* Supplied material
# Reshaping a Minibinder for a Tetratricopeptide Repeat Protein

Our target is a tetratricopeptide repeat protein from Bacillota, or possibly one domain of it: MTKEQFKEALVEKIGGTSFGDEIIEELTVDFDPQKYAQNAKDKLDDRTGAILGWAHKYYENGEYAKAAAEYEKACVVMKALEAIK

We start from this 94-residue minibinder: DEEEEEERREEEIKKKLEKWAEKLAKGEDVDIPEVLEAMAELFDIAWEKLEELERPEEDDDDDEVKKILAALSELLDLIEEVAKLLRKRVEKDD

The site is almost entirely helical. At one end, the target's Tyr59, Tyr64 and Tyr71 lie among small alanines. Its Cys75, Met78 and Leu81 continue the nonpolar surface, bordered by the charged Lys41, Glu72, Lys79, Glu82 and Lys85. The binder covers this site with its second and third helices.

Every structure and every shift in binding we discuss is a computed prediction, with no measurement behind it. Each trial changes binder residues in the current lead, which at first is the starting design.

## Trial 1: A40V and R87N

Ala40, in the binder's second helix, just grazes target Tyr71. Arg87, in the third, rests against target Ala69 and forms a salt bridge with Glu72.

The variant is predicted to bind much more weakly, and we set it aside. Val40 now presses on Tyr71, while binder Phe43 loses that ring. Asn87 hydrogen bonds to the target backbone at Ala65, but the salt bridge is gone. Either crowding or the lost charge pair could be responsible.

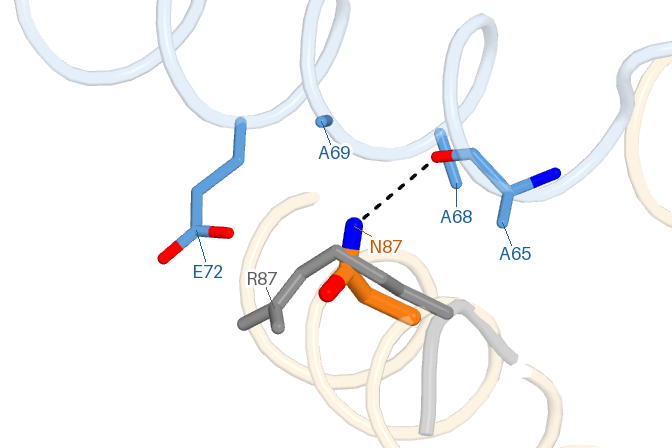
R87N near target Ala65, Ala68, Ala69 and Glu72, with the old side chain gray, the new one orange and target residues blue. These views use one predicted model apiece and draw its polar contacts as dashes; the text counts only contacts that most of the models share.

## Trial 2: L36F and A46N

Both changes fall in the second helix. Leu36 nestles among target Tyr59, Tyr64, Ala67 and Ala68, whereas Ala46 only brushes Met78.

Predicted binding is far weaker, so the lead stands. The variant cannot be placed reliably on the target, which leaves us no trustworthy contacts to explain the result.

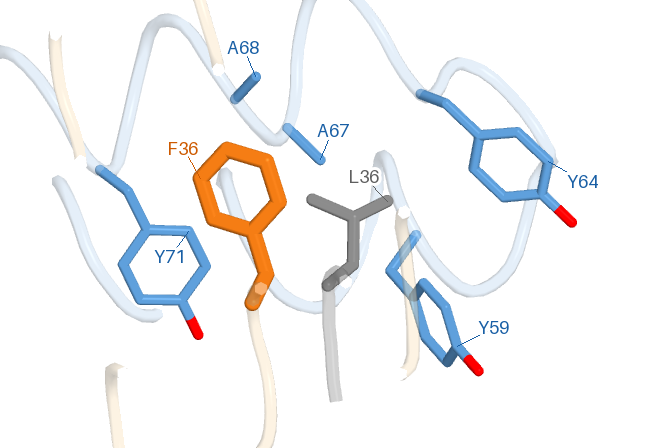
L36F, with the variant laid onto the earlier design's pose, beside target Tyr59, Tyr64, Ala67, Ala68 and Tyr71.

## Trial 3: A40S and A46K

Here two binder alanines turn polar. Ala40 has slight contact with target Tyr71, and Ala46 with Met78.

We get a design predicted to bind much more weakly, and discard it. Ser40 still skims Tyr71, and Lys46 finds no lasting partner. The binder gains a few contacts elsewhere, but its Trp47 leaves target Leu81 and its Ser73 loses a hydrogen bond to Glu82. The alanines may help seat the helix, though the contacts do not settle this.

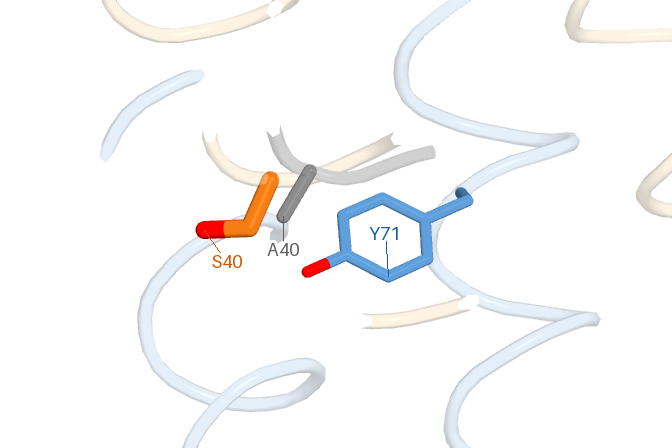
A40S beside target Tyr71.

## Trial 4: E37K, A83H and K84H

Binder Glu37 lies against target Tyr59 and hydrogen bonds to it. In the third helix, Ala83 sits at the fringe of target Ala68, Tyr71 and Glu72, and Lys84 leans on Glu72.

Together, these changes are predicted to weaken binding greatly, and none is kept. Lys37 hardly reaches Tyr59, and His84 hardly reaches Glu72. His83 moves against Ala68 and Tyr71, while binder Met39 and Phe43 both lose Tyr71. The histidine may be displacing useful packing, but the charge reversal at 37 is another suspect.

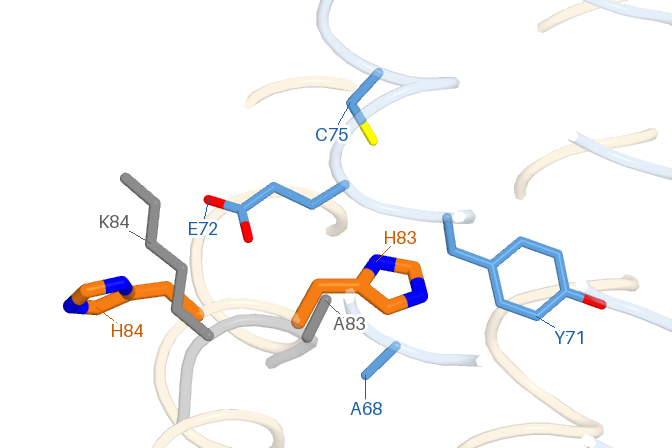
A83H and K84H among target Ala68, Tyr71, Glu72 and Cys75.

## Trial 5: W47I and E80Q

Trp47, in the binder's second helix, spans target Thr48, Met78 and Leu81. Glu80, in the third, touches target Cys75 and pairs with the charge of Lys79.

* Assigned task
Where a line in the listing above contains "beside", copy that line.

* Problem solution
L36F, with the variant laid onto the earlier design's pose, beside target Tyr59, Tyr64, Ala67, Ala68 and Tyr71.
A40S beside target Tyr71.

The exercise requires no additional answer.